Nigeria which has the highest population in Africa, has more than 17 million housing deficit and more than 90 percent of new homes that are built in the country are funded from personal savings.

“The biggest problem in the sector is the high cost of the very limited mortgage available. If they can develop policy to ease housing finance, it will be impactful,” Wole Olabanji, the CEO of CoBuildIT, a Lagos-based real estate firm, said.

However a source close to the central bank revealed to BusinessDay that the apex bank was at the final phase of commencing mortgage subsidy, with the aim to achieve a single-digit mortgage rate before the end of the year.

The source who asked not to be quoted because of the sensitive nature of the issue, explained that the recent removal of the MRP+ 5 percent cap on mortgage interest rate was in line with the regulator’s plans to achieve single-digit mortgage rate.

“The new policy is in preparation for the single digit interest rate on mortgages. The CBN has gotten to the board of governance for approval and before the year ends they would have commenced the subsidy,” the source said.

Commenting on the cap removal, Andrew S. Nevin, West Africa Financial Services Leader and Chief Economist, PWC said the CBN was obviously focused on a well-functioning real estate and mortgage market.

He added however that “Nigeria’s Dead Capital locked up in real estate will only be unlocked with reforms to the Land Use Act and more streamlined systems for developing and buying and selling real estate.”
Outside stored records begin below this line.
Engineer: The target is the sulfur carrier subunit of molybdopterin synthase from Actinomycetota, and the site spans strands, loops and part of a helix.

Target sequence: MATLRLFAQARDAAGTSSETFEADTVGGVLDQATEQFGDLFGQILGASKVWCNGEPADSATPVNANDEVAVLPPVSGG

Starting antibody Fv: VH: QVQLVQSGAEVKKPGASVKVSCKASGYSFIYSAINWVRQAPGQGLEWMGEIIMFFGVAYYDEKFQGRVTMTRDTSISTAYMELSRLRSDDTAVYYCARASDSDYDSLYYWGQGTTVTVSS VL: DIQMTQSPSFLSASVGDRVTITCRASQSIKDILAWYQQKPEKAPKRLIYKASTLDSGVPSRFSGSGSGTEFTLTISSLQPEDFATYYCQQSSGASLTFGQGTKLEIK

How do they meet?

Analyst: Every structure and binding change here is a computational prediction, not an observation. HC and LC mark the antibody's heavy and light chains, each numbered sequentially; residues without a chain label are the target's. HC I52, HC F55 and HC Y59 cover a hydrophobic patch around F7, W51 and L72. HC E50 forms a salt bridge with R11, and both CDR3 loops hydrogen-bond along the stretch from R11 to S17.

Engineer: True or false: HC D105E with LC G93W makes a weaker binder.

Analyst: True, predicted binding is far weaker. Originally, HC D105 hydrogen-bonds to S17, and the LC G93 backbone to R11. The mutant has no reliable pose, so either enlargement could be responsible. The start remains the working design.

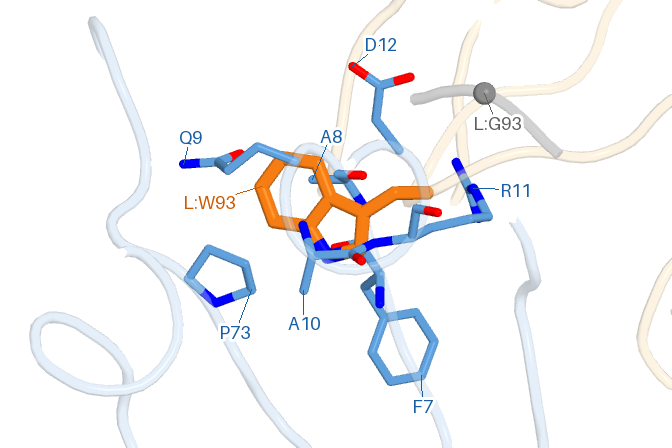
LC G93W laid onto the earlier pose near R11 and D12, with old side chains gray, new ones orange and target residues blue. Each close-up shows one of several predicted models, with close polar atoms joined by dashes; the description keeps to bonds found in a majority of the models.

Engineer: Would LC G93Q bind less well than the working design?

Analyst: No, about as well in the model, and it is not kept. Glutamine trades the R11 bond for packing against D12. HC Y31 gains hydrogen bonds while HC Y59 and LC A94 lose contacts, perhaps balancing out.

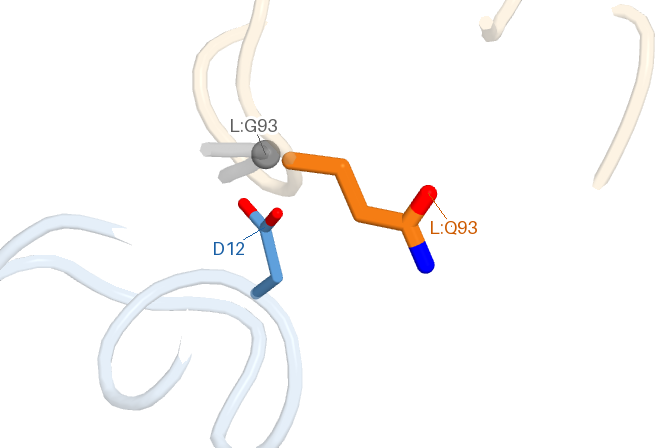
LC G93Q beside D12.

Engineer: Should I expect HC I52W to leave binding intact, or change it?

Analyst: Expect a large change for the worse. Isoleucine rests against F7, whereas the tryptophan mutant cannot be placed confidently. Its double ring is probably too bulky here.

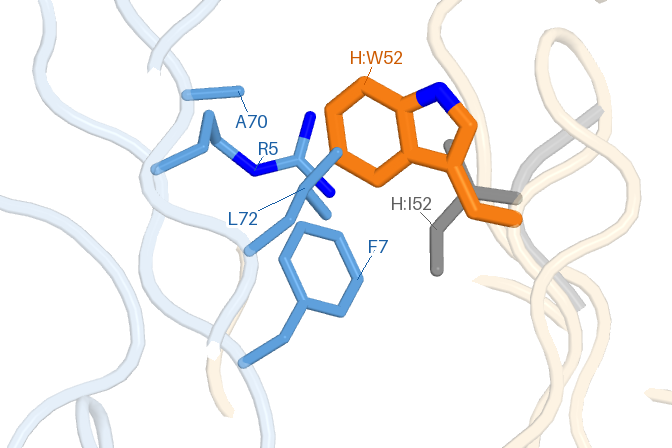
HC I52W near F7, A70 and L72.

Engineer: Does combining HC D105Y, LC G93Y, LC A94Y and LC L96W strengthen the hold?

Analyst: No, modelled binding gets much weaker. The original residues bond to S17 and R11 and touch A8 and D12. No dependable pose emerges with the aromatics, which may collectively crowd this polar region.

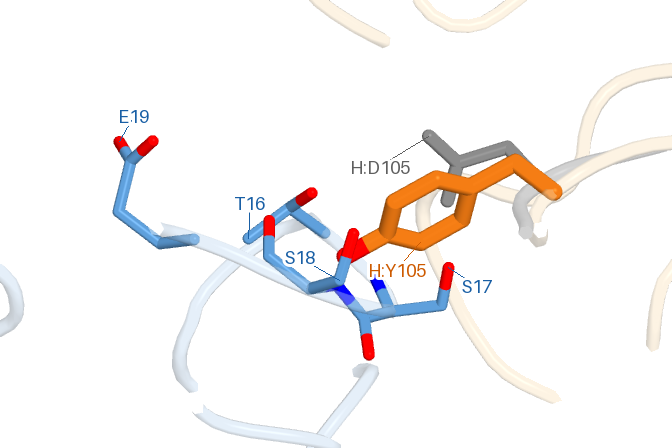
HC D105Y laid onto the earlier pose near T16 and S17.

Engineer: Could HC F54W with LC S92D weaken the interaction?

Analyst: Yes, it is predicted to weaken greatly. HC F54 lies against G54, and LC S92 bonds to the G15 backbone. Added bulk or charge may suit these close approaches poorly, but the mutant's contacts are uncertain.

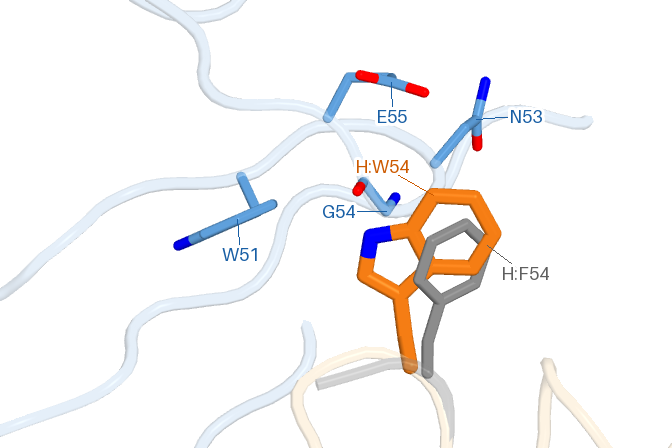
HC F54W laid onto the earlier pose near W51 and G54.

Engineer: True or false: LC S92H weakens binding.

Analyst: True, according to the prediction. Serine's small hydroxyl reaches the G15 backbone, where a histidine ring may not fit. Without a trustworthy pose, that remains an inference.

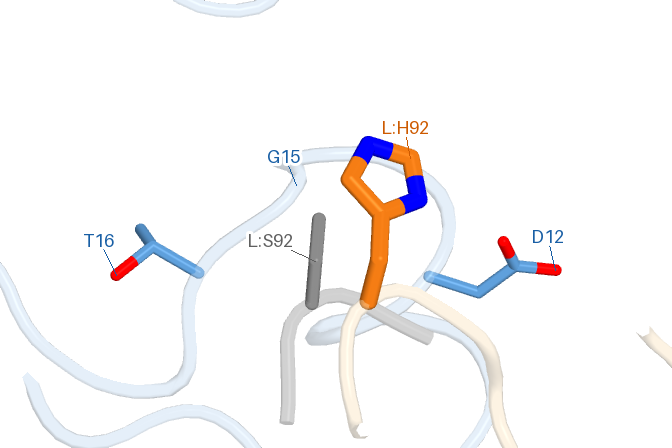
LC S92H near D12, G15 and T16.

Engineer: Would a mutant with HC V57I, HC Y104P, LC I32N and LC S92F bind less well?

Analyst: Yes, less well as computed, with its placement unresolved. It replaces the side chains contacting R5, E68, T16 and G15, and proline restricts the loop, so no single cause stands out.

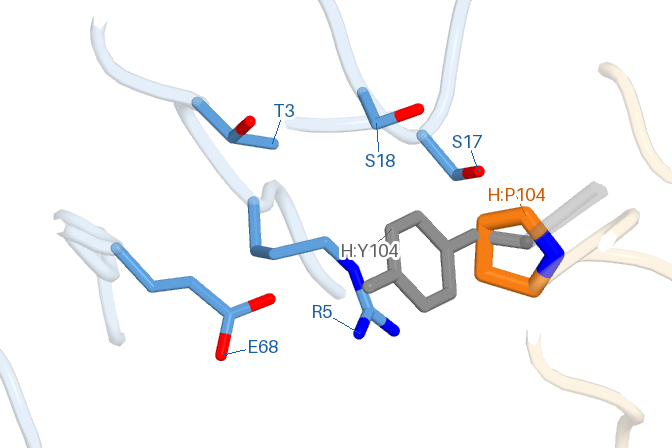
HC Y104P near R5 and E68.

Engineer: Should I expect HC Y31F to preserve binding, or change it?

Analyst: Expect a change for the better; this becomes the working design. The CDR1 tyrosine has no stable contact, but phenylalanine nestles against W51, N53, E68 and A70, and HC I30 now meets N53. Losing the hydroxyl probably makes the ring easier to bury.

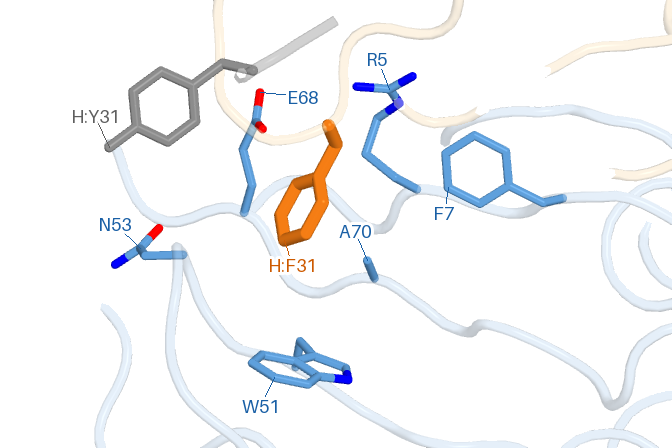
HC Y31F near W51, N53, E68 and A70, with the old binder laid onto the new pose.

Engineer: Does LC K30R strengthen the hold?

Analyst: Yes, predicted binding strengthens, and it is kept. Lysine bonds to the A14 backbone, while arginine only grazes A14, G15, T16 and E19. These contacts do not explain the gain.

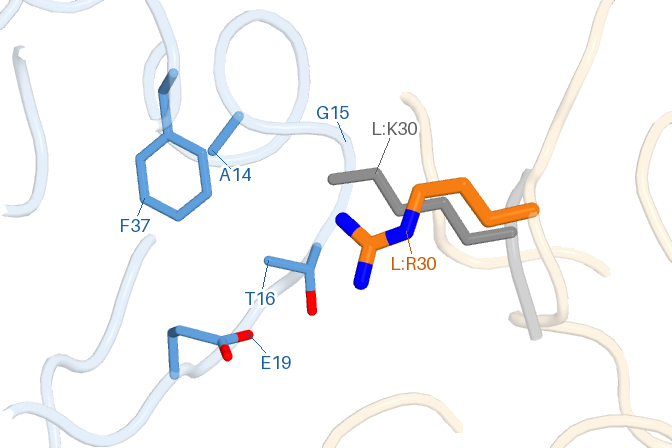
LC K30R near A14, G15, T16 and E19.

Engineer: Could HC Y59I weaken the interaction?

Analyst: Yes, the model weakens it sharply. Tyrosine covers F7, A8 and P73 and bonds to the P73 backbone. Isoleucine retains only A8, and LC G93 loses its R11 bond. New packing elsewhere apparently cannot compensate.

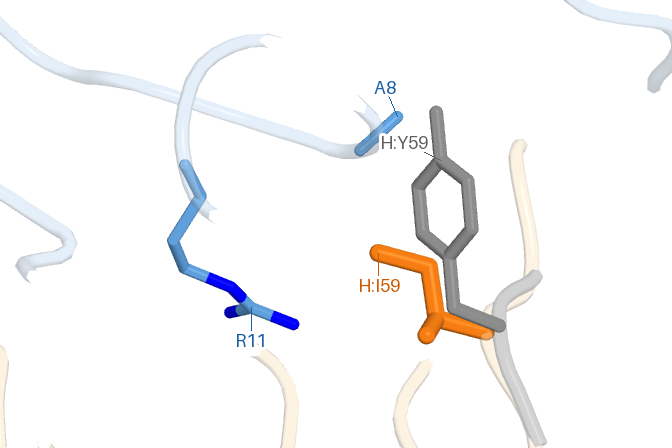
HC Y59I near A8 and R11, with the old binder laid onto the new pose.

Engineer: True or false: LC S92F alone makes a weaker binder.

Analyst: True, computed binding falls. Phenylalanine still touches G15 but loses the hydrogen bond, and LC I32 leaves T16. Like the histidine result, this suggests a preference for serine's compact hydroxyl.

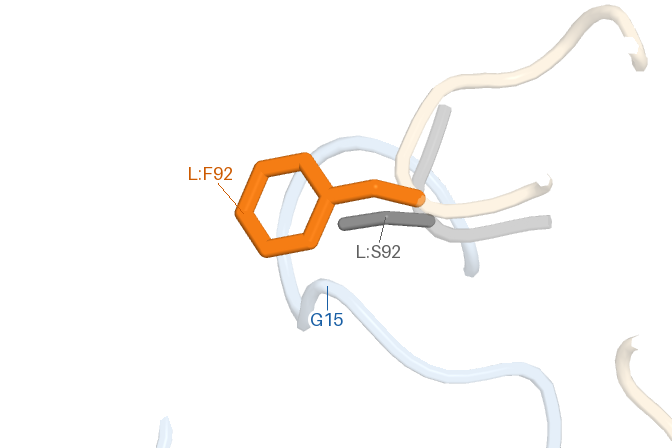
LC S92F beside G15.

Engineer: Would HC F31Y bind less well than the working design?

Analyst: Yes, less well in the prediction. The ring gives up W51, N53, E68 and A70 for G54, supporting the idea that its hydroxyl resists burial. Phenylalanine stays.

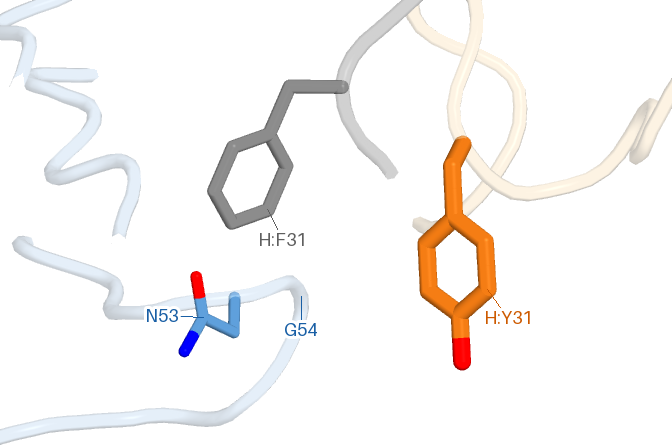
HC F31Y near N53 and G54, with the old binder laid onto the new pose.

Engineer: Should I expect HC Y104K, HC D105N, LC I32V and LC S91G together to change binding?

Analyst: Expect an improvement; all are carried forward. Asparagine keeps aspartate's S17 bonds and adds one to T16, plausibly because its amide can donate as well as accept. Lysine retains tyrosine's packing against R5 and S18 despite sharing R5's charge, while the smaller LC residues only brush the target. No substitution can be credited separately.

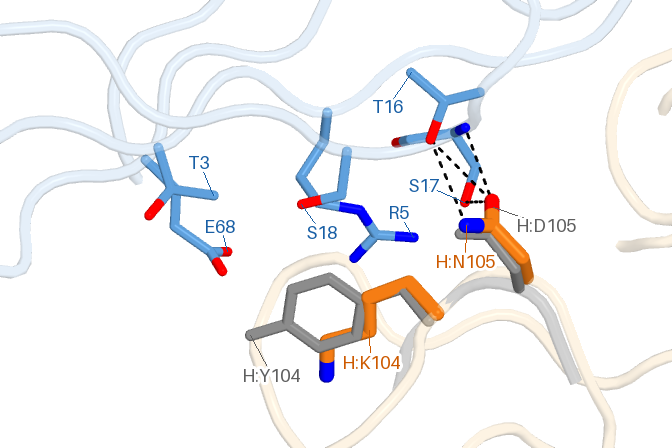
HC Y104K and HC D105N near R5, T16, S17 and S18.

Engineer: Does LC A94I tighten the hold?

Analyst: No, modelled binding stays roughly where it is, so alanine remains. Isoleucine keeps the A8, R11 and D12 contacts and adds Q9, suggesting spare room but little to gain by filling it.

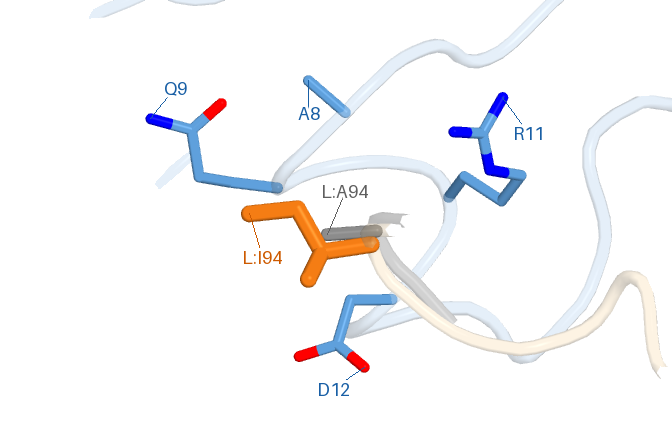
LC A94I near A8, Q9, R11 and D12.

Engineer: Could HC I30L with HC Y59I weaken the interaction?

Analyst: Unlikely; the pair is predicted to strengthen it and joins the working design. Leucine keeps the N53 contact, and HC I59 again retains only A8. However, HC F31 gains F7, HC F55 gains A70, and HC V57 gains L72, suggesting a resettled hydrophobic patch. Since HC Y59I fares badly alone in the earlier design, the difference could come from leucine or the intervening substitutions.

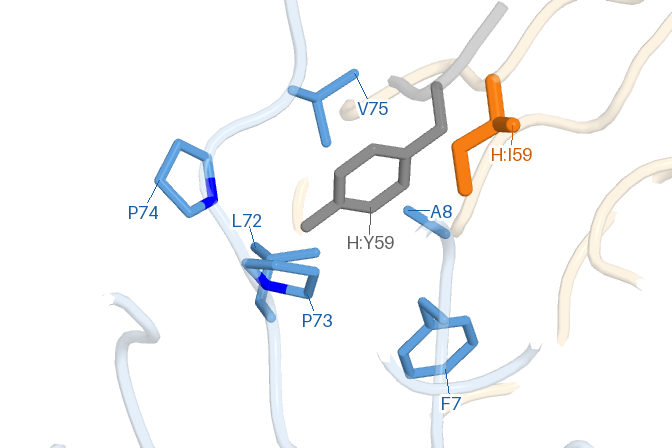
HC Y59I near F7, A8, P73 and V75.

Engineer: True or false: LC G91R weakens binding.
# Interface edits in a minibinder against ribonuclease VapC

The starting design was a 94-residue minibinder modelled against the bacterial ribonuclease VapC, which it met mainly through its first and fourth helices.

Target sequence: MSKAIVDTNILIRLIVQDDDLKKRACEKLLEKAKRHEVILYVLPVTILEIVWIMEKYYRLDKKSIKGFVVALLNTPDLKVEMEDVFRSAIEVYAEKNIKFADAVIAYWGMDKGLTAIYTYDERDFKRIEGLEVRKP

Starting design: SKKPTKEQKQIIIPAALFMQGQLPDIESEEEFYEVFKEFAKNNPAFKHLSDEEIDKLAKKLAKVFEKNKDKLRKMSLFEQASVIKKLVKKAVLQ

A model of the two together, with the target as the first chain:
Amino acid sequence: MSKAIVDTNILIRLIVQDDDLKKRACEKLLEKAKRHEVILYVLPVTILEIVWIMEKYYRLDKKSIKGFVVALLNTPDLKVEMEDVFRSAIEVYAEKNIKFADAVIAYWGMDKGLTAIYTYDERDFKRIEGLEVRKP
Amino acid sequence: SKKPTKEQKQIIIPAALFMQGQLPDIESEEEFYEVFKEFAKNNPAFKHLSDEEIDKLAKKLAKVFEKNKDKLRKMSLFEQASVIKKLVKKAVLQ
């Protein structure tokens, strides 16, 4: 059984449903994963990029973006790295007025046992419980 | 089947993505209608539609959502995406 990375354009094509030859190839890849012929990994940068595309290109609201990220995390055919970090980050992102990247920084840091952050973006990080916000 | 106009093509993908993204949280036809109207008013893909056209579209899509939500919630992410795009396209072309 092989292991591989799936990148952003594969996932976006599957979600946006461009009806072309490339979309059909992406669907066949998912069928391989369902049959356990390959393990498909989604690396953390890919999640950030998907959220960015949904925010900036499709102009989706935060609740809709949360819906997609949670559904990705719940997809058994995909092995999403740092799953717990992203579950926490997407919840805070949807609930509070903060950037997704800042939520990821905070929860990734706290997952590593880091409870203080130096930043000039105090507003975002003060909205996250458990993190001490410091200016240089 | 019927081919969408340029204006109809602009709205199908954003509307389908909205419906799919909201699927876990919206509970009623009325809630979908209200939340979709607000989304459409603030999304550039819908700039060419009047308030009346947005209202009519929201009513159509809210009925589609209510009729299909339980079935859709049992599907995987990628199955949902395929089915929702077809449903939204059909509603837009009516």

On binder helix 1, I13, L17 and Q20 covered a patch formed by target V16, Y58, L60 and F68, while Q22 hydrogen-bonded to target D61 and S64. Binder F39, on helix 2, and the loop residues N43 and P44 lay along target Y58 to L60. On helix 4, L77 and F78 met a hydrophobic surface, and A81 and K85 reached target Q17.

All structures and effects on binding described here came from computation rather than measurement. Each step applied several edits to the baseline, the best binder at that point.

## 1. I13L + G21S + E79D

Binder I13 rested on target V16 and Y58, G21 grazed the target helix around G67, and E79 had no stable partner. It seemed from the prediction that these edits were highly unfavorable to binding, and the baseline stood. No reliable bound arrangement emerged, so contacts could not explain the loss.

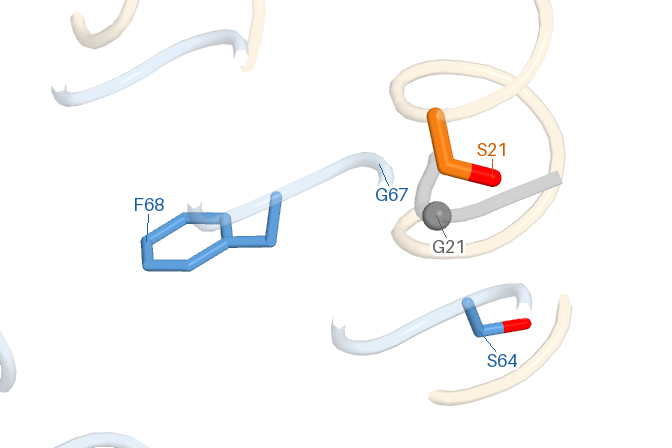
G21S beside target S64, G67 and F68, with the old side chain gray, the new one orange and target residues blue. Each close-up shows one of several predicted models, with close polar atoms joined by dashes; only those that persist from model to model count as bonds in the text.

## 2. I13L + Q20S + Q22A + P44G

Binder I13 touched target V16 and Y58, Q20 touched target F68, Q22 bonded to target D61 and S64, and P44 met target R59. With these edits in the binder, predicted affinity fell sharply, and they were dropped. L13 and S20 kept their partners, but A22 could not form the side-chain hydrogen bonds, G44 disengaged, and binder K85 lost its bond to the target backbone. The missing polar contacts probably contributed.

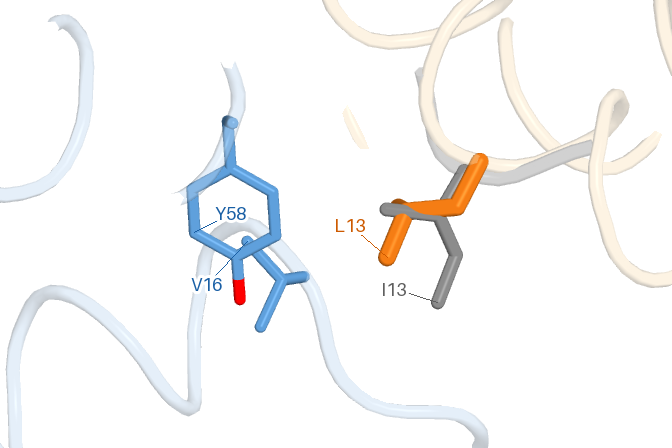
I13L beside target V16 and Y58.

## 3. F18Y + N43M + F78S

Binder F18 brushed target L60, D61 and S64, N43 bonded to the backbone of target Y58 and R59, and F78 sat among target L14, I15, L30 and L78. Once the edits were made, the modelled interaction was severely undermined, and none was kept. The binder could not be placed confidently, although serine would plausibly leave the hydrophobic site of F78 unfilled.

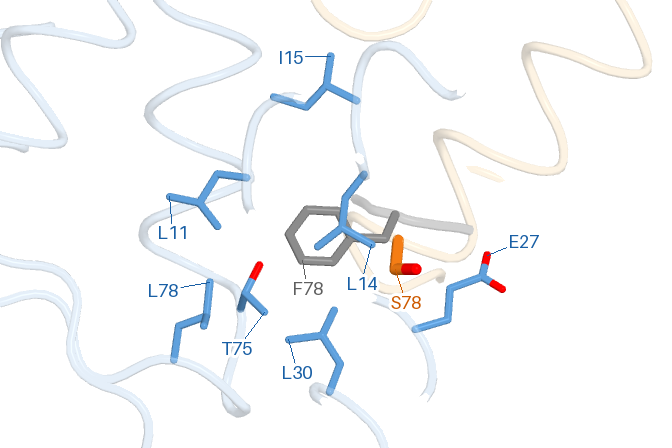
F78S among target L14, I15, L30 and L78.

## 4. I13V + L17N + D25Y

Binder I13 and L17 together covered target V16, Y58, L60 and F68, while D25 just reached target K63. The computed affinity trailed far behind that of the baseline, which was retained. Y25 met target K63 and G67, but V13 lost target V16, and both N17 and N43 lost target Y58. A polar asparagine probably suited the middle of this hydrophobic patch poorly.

According to data by the National Bureau of Statistics (NSB), the Nigerian property market out performed 19 sectors to post worst growth in the second quarter of 2019, contracting by 3.84 percent.

The sector exited its 12 quarters of contraction in Q1 2019 but fell back to contraction mode in Q2 on slow economic activities, decline in purchasing power and lack of liquidity in the industry.

“The real estate sector is a lagged but this is understandable. Not much progress can be made in this sector with a large portion of Nigeria’s population outside the housing market and mortgage still remains too expensive for many people to access and afford,” Adeniyi Akinlusi, CEO, Trustbond Mortgage said.